Genesis 34 describes how Simeon and Levi kill the people of Shechem. The Sefer haYashar expands on this narrative, and says that when Hamor asked Dinah's hand for his son Shechem, Simeon and Levi, to outwit him, replied that some delay was necessary in order to consult their grandfather Isaac about the matter. After Hamor had gone it was Simeon who advised his brothers to require all the men of Shechem to be circumcised, and by this means place them at their mercy. The Sefer haYashar also has Simeon marrying his sister, Dinah.

The Sefer haYashar also presents Simeon as having a particularly powerful voice, and says that once, in the brunt of a battle, when he shouted, the enemy fled in terror at the sound.
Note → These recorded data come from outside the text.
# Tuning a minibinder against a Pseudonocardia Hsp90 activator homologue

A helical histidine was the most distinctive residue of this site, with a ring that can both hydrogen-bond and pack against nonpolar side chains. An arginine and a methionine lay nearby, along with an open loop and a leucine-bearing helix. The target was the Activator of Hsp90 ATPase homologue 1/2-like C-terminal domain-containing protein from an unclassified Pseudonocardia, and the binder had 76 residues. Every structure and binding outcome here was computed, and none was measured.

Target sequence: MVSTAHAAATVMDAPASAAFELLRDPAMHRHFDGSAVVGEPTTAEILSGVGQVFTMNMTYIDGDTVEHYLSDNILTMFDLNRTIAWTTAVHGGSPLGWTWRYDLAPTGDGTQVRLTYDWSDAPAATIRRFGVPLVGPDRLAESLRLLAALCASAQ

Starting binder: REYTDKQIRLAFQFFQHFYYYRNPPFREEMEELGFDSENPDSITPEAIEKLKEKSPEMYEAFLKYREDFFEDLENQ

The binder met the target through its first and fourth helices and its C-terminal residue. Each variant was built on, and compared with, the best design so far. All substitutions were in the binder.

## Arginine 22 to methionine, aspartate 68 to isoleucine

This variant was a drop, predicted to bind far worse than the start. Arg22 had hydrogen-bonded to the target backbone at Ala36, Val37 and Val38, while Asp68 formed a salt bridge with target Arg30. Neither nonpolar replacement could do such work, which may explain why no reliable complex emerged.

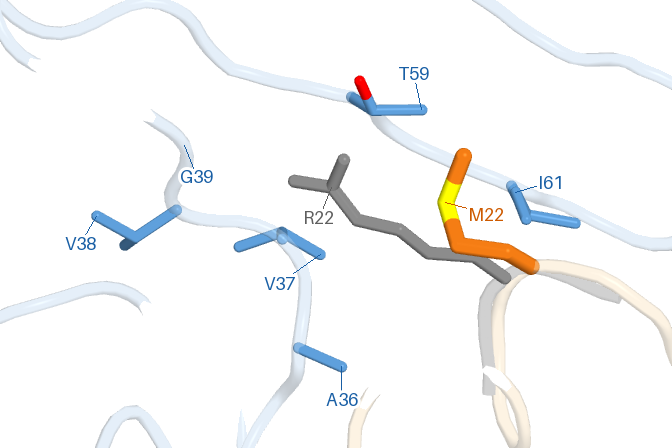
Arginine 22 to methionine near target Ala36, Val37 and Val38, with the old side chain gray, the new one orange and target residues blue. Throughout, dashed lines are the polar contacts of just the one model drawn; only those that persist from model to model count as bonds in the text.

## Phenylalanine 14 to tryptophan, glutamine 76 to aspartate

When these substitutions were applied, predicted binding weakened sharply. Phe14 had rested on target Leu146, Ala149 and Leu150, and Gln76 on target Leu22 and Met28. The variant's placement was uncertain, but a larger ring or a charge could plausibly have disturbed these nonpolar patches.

==Relationship with Joseph==

Among Joseph's brothers, Simeon was considered his most bitter antagonist. According to Sefer haYashar, it was Simeon who said: "Behold, this dreamer cometh. Come now therefore, and let us slay him" (Genesis 37:19-20). The Rabbis also held that it was Simeon who cast Joseph into the pit, and that afterwards he ordered that stones be thrown into it.

Rabbinic literature gives two reasons why Joseph chose Simeon, and not another brother, as a hostage (Genesis 42:24). First, Joseph desired to punish Simeon for having thrown him into the pit. Secondly, Joseph wished to separate Simeon from Levi, lest they together might destroy Egypt as they had destroyed Shechem.

According to Sefer haYashar, Simeon naturally was unwilling to go to prison; and when, at Joseph's call, seventy mighty Egyptians approached to take him by force, he uttered a cry so terrible that they became frightened and ran away. It was Manasseh, Joseph's son, who subdued Simeon and led him to prison.

==Death==
According to the Seder Olam Zutta, Simeon died aged 120, seventy-five years after Jacob and his children went to Egypt, and hence three years before Reuben's death.

It is said that the remains of all the Patriarchs were enclosed in coffins and taken to the land of Canaan by the Israelites at the time of the Exodus.